Exercise instructions:
Find the line containing "Light-chain Tyr50 now" in the records below. Copy exactly that line and each one after it, ending at the line containing "The model predicts", and nothing more.

Data for the task:

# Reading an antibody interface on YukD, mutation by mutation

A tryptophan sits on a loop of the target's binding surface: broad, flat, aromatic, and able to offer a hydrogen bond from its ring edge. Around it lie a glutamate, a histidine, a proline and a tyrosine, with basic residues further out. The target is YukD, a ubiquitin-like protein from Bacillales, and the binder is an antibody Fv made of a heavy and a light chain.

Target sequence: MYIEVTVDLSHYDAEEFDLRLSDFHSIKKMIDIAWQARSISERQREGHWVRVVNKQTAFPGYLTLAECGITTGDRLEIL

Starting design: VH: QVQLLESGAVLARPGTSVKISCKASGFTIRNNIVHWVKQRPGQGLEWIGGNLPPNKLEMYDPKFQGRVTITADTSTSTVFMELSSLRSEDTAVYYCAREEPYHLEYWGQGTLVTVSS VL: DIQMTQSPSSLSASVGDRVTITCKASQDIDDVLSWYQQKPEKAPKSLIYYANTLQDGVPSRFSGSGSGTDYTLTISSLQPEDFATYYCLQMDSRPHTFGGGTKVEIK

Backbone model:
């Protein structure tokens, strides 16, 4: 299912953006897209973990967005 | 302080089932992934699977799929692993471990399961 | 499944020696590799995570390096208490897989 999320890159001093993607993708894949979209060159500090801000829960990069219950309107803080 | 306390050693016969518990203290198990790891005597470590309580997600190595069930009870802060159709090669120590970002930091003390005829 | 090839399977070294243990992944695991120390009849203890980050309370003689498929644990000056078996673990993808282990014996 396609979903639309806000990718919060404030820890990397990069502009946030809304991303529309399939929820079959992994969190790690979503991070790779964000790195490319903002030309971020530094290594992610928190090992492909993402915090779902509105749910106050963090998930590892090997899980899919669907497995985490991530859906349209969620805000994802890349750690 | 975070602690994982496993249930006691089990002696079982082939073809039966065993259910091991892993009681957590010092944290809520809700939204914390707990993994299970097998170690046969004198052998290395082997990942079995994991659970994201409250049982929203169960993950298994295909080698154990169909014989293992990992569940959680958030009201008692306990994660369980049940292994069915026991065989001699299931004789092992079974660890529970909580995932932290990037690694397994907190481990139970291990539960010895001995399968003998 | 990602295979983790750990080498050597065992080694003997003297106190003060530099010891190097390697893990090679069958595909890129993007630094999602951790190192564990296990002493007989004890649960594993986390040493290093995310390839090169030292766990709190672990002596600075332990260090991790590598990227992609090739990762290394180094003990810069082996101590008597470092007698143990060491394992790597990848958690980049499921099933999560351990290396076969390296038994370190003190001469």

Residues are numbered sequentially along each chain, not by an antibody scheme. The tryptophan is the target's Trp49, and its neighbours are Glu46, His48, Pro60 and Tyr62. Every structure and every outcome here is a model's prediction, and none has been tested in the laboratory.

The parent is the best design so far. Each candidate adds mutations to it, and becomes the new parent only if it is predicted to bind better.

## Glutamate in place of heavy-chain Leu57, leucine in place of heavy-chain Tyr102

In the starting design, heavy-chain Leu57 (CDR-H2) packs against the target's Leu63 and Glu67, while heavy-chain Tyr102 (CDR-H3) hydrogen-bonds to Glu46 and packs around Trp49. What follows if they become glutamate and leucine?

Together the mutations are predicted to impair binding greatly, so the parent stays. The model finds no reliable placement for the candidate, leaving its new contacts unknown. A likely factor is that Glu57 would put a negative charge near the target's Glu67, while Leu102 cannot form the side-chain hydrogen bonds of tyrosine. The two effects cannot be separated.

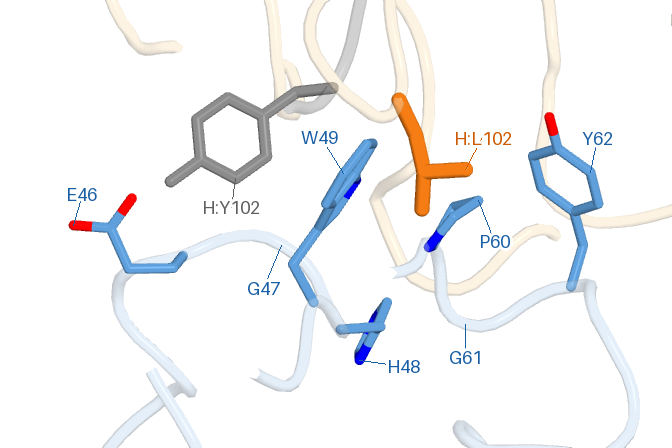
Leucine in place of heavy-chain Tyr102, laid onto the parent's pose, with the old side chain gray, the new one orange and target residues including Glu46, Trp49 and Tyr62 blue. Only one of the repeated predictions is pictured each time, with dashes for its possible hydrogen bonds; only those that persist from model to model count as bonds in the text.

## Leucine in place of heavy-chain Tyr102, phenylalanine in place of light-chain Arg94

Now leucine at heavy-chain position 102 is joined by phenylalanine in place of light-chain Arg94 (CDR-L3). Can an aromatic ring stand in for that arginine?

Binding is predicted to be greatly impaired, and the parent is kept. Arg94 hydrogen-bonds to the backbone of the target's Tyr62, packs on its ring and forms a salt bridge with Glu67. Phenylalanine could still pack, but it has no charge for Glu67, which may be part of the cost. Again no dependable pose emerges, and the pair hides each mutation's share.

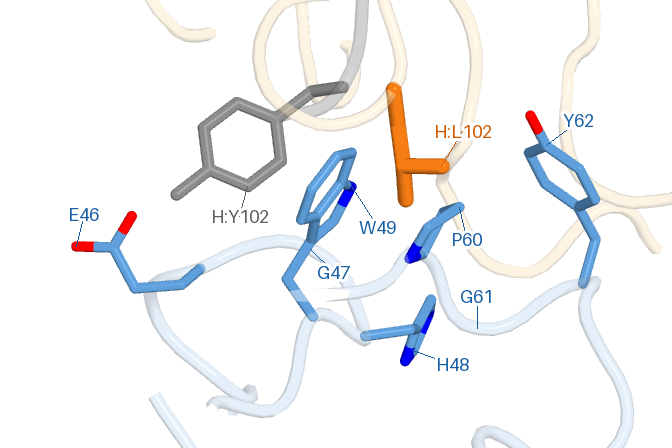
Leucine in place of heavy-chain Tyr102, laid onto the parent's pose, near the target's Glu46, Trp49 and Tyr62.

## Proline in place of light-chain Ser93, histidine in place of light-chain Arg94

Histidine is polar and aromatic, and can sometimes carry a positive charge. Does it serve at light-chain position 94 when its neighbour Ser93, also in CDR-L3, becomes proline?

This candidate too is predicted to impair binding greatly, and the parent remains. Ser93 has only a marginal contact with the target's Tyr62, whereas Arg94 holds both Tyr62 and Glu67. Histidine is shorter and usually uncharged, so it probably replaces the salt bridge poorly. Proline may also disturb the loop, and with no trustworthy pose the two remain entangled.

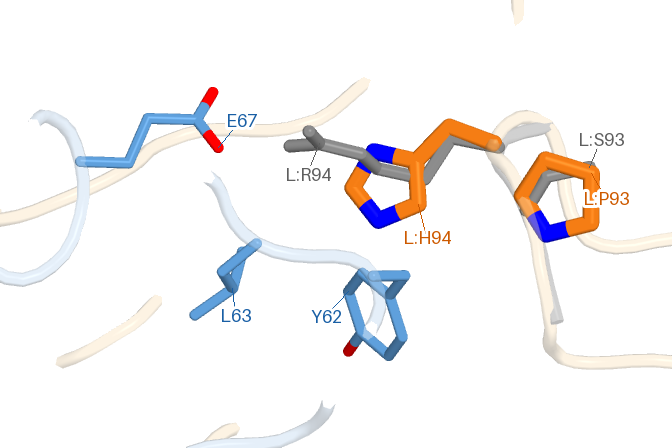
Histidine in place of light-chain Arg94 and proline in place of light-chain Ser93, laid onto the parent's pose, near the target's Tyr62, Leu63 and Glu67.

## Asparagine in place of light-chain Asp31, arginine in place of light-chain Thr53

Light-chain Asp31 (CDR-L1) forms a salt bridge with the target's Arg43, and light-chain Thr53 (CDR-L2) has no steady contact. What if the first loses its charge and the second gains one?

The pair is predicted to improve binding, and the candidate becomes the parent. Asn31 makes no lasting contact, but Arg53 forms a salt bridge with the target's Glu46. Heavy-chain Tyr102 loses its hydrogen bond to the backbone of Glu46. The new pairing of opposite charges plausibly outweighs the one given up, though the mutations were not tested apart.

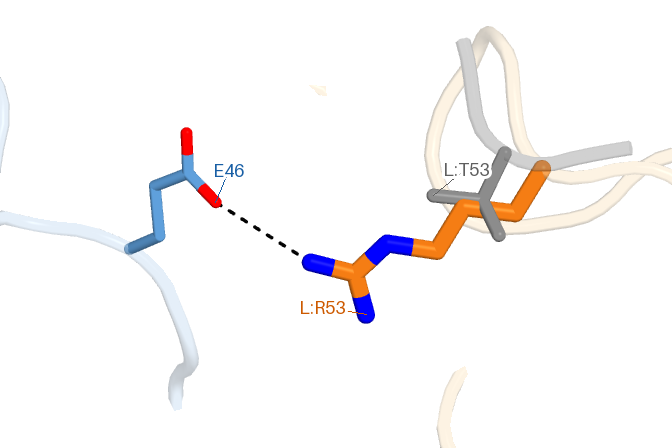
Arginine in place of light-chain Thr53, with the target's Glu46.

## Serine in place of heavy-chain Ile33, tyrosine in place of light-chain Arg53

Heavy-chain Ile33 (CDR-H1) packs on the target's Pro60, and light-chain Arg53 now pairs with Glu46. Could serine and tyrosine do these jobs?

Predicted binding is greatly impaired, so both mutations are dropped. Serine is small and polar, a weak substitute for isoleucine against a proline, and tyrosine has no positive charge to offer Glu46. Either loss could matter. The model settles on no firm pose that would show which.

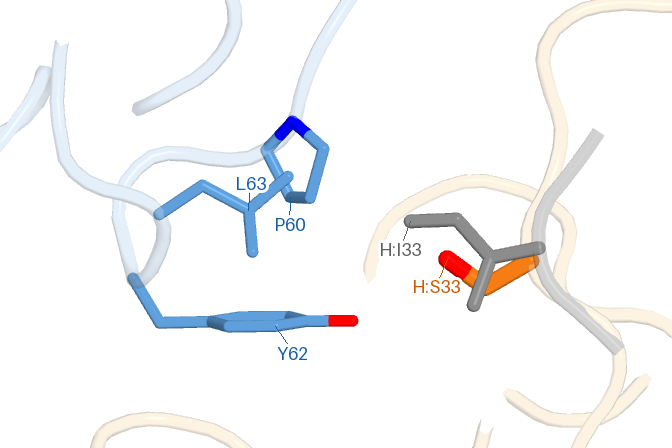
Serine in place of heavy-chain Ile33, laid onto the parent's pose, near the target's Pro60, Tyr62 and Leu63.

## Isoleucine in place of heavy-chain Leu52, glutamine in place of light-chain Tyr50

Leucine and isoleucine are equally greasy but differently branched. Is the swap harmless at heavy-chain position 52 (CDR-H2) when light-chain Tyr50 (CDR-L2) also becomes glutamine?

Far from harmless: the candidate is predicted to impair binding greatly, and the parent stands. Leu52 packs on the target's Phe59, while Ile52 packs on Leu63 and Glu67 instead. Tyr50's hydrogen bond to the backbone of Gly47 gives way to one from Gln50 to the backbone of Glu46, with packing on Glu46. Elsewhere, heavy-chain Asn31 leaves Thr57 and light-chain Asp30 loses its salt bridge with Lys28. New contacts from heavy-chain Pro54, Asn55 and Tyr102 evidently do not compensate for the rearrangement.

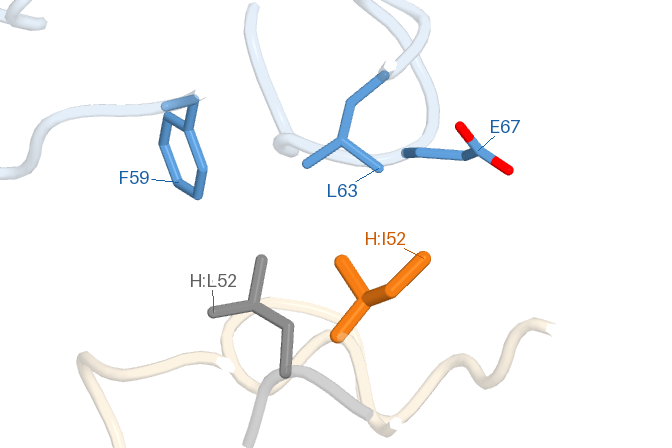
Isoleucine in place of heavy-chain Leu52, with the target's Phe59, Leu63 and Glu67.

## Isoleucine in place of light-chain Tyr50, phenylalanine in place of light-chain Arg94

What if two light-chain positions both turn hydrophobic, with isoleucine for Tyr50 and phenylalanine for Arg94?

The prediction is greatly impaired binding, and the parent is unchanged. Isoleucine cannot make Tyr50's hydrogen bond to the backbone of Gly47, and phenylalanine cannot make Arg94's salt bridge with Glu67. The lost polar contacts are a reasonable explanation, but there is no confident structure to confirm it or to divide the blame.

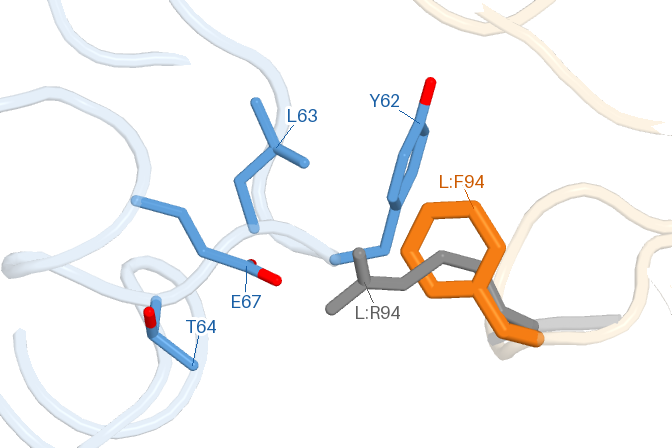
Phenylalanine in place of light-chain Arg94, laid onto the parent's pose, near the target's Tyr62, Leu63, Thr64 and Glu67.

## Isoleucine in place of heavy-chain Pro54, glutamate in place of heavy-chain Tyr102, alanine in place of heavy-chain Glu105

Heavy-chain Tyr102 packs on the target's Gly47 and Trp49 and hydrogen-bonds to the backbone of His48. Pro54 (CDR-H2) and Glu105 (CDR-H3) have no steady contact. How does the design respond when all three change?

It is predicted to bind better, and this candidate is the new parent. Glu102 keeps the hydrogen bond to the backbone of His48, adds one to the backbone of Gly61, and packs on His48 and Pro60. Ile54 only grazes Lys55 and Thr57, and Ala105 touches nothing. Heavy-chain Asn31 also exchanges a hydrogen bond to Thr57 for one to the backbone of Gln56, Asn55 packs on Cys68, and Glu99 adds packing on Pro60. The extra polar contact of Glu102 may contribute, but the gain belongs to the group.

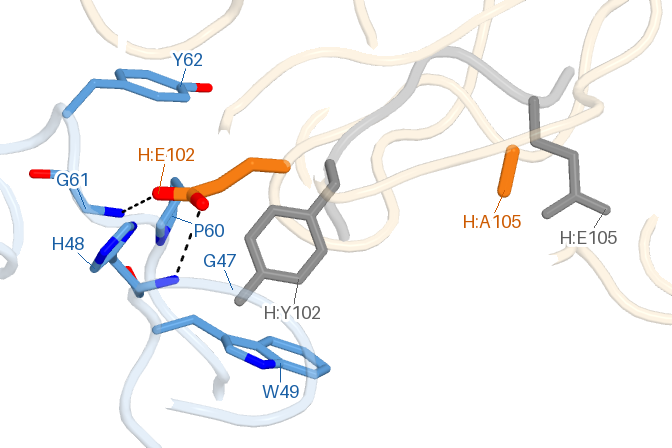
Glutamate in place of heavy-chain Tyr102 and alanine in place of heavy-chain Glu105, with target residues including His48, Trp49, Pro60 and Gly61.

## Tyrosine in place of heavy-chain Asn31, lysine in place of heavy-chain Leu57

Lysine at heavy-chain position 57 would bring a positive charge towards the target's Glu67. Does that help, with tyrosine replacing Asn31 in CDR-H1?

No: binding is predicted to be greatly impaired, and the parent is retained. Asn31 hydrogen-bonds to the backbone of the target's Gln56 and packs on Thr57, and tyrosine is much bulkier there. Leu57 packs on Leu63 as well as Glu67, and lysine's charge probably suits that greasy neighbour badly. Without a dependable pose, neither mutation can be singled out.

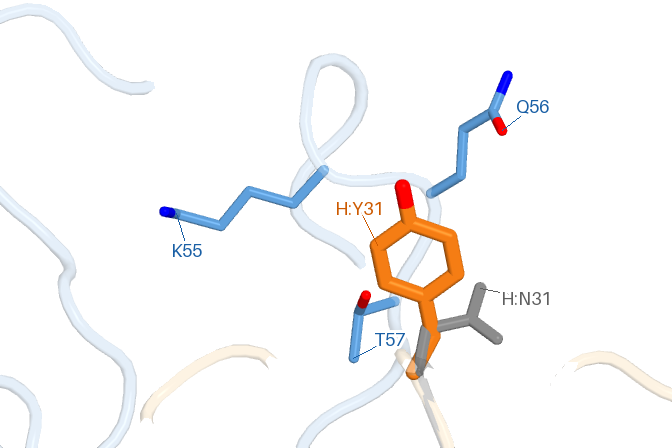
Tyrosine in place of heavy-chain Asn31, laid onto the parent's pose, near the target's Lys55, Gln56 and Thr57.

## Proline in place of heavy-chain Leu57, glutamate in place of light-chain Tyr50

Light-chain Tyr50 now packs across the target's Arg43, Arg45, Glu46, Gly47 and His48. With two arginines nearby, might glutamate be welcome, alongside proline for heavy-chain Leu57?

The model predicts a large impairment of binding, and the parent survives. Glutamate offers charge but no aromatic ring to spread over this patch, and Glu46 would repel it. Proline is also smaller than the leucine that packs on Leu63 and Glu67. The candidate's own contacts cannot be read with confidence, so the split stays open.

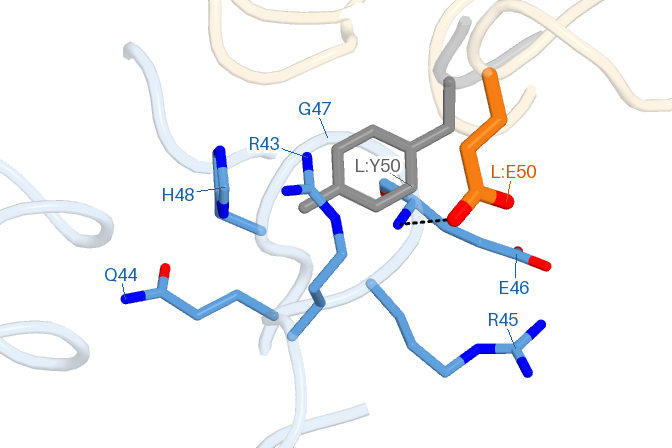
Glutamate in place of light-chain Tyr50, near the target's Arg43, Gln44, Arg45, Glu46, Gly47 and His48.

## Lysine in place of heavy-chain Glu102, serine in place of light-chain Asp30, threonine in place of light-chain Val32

Task solution:
Light-chain Tyr50 now packs across the target's Arg43, Arg45, Glu46, Gly47 and His48. With two arginines nearby, might glutamate be welcome, alongside proline for heavy-chain Leu57?

The model predicts a large impairment of binding, and the parent survives. Glutamate offers charge but no aromatic ring to spread over this patch, and Glu46 would repel it. Proline is also smaller than the leucine that packs on Leu63 and Glu67. The candidate's own contacts cannot be read with confidence, so the split stays open.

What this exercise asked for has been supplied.